How might we bring awareness to and normalize mental health issues for young adults?
According to Mental Health Commission of Canada, “mental health problems are prevalent in youth, with 14-25% of youth experiencing significant mental health issues” (School-based Mental Health in Canada: A Final Report, 2013). Mental health difficulties can contribute to problems with achievement and relationships at school, and in severe cases, they prevent students from regularly attending class, and leading to further social and academic functioning concerns. Many youth who struggle with this will not receive intervention. Social stigma associated with mental health problems deters many young people from seeking help from professionals, and problems with access and availability of resources can further limit mental health service.

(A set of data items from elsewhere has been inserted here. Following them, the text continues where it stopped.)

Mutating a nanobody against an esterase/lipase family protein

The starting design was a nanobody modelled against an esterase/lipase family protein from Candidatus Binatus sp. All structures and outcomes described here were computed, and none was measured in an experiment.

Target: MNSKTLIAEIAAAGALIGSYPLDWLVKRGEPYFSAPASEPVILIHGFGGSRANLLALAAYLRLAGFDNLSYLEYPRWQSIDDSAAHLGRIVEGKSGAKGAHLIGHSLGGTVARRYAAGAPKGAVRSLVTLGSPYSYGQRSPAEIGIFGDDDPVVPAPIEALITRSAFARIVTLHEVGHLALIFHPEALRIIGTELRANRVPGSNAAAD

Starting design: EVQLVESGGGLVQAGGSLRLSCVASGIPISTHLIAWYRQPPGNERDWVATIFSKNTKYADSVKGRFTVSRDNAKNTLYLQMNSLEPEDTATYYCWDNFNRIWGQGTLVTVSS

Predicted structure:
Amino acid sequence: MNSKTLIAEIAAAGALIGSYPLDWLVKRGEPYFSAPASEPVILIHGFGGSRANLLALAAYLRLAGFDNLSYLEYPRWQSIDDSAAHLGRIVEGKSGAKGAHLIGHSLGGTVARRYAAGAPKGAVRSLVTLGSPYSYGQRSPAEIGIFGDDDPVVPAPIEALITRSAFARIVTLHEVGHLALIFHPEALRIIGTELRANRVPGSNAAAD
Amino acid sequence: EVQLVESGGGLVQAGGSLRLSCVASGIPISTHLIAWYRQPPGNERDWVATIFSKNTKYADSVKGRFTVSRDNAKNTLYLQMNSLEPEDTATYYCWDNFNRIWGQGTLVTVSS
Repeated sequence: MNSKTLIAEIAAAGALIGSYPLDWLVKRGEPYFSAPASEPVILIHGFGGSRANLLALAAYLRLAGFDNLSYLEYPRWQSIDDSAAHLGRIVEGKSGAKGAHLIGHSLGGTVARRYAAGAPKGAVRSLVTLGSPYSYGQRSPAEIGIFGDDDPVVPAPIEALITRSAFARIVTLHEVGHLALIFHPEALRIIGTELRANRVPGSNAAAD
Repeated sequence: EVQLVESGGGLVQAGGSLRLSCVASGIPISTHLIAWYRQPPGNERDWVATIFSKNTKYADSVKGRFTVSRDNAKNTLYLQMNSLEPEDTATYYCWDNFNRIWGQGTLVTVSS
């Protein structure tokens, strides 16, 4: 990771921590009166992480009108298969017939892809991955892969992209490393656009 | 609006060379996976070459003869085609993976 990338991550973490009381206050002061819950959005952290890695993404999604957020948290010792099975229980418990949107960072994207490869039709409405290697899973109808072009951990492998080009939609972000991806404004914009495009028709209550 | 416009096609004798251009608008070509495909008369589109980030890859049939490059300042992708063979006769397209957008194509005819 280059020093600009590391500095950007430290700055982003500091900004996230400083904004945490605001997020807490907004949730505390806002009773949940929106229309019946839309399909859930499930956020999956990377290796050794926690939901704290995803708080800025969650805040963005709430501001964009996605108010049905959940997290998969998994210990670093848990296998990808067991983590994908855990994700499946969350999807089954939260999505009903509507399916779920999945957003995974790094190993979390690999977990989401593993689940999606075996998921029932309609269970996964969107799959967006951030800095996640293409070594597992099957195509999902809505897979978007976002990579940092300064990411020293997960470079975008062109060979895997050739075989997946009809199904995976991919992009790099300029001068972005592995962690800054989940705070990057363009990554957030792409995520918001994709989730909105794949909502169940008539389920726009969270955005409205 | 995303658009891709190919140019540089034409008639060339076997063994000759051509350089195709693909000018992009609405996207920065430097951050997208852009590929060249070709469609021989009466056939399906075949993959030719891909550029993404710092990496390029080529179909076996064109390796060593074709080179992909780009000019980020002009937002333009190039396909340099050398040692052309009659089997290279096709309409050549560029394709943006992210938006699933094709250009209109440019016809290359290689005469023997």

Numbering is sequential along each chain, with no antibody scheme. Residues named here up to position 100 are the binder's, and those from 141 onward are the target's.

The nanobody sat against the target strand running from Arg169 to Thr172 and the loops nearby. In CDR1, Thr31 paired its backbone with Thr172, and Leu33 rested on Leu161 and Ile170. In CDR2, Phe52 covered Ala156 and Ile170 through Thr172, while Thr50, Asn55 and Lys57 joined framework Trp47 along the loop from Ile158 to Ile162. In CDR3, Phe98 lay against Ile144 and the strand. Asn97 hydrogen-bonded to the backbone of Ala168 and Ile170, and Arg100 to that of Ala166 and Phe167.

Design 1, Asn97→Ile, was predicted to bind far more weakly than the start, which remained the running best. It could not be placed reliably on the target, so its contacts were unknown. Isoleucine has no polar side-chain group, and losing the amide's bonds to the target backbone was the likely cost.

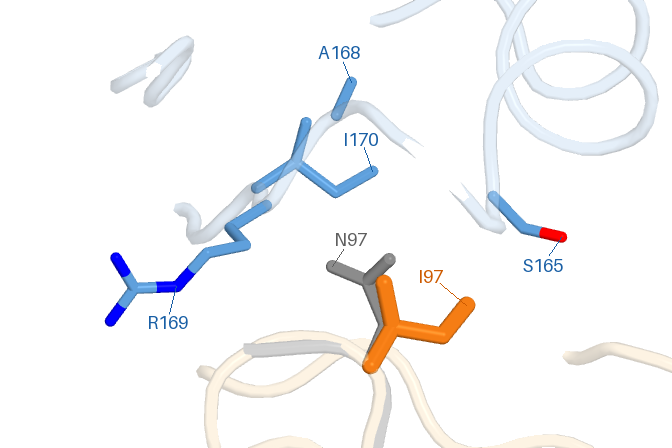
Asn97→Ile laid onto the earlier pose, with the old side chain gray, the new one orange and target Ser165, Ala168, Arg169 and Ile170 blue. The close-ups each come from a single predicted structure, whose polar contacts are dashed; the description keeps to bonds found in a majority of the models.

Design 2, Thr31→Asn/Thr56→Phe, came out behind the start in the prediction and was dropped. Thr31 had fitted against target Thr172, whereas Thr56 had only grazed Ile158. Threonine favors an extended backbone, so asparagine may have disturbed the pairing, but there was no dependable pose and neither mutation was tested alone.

How might we break down stigmas associated with substance abuse?
I chose to look at the topic of health and wellbeing in regard to stigmas associated with substance abuse. Assumptions, stereotypes, and misinformation have led to the current prevalence of stigmas in North America regarding those who have substance abuse problems. With the current predominance of opioid painkillers and the fentanyl crisis, many Canadians are affected by these substances and the difficulties associated with substance abuse.
Removing stigmas may be possible through better communication and increased empathy for those struggling with substance abuse and their communities. By tackling misinformation and raising awareness more people will have a greater understanding of this medical issue and why stigmatization those suffering does not help anyone involved in this issue.
How might we create more inclusive environments/experiences for individuals who are deaf or hard of hearing?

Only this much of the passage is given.